(Beginning of Records shown)

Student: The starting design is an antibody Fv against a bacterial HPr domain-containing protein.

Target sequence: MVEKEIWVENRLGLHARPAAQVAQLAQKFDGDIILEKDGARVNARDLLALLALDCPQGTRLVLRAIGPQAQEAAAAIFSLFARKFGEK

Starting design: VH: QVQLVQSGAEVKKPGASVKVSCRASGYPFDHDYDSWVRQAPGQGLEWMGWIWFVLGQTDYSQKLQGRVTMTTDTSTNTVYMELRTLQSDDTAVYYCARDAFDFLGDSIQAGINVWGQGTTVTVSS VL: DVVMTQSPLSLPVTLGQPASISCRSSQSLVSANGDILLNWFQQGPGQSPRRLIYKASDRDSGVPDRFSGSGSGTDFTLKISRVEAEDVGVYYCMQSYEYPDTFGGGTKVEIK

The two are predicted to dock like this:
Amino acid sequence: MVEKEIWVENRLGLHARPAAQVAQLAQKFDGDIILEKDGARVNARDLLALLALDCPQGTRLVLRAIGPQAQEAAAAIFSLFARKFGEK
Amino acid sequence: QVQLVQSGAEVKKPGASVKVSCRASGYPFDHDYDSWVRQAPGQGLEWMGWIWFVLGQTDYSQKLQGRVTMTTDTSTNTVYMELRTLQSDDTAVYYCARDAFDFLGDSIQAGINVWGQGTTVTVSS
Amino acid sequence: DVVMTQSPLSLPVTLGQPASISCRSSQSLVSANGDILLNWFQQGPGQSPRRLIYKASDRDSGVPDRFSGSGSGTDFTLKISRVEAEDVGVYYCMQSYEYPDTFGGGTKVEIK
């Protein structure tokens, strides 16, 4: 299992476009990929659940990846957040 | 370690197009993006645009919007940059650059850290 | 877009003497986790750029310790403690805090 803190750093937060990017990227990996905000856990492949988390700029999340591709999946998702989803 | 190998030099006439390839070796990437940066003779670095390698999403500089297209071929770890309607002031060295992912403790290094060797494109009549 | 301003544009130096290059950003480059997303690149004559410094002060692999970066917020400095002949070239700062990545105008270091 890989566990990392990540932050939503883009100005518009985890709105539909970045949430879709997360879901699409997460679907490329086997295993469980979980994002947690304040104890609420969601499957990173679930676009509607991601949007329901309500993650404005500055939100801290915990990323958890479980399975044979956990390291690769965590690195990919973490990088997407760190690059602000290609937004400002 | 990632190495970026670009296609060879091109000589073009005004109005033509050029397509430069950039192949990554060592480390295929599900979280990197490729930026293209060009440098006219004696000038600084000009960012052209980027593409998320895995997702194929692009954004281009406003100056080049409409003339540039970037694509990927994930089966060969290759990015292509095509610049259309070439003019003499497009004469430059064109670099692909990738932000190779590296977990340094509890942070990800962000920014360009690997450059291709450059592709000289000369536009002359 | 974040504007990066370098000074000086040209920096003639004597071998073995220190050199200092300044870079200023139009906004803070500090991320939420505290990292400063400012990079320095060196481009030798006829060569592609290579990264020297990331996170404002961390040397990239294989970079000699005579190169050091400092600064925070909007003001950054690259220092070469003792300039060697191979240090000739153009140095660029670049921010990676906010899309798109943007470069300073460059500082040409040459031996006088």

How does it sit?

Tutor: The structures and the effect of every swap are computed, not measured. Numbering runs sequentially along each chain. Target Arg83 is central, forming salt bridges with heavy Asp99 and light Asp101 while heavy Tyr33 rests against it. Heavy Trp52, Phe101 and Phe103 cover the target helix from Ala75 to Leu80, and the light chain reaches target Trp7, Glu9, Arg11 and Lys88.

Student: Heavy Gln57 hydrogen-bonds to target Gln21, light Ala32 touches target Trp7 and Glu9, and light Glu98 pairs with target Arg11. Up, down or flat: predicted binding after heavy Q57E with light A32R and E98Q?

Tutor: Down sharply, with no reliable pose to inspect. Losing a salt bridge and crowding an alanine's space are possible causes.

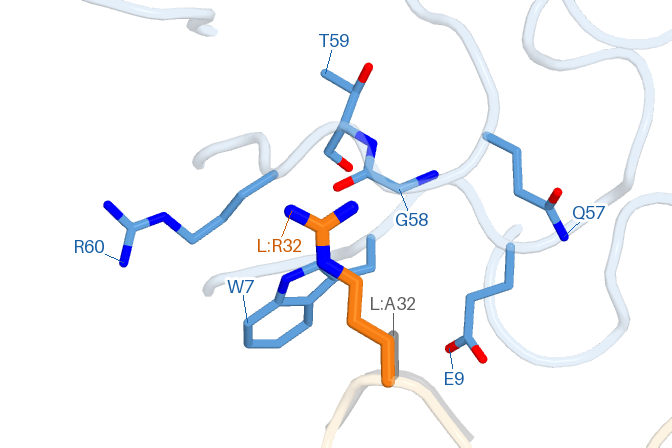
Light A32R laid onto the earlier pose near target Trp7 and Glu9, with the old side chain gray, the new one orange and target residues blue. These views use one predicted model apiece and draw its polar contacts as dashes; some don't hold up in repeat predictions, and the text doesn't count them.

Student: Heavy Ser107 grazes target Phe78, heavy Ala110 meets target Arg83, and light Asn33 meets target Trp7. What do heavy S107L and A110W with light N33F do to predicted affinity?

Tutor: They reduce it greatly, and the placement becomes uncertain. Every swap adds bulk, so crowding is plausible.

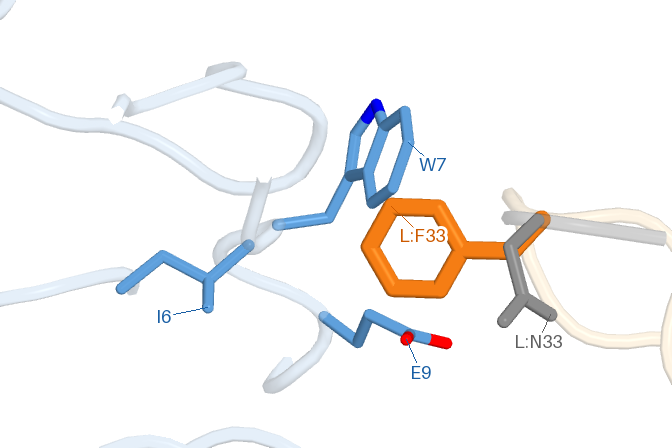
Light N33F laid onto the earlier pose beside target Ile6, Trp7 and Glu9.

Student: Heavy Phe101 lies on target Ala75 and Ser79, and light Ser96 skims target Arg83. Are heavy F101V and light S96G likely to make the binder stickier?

(End of Records shown)

* [Assigned task]:
Output the lines above exactly, but only those between the line holding "structure tokens, strides" and the line holding "How does it sit?", inclusive.

* [Result of the task]:
């Protein structure tokens, strides 16, 4: 299992476009990929659940990846957040 | 370690197009993006645009919007940059650059850290 | 877009003497986790750029310790403690805090 803190750093937060990017990227990996905000856990492949988390700029999340591709999946998702989803 | 190998030099006439390839070796990437940066003779670095390698999403500089297209071929770890309607002031060295992912403790290094060797494109009549 | 301003544009130096290059950003480059997303690149004559410094002060692999970066917020400095002949070239700062990545105008270091 890989566990990392990540932050939503883009100005518009985890709105539909970045949430879709997360879901699409997460679907490329086997295993469980979980994002947690304040104890609420969601499957990173679930676009509607991601949007329901309500993650404005500055939100801290915990990323958890479980399975044979956990390291690769965590690195990919973490990088997407760190690059602000290609937004400002 | 990632190495970026670009296609060879091109000589073009005004109005033509050029397509430069950039192949990554060592480390295929599900979280990197490729930026293209060009440098006219004696000038600084000009960012052209980027593409998320895995997702194929692009954004281009406003100056080049409409003339540039970037694509990927994930089966060969290759990015292509095509610049259309070439003019003499497009004469430059064109670099692909990738932000190779590296977990340094509890942070990800962000920014360009690997450059291709450059592709000289000369536009002359 | 974040504007990066370098000074000086040209920096003639004597071998073995220190050199200092300044870079200023139009906004803070500090991320939420505290990292400063400012990079320095060196481009030798006829060569592609290579990264020297990331996170404002961390040397990239294989970079000699005579190169050091400092600064925070909007003001950054690259220092070469003792300039060697191979240090000739153009140095660029670049921010990676906010899309798109943007470069300073460059500082040409040459031996006088």

How does it sit?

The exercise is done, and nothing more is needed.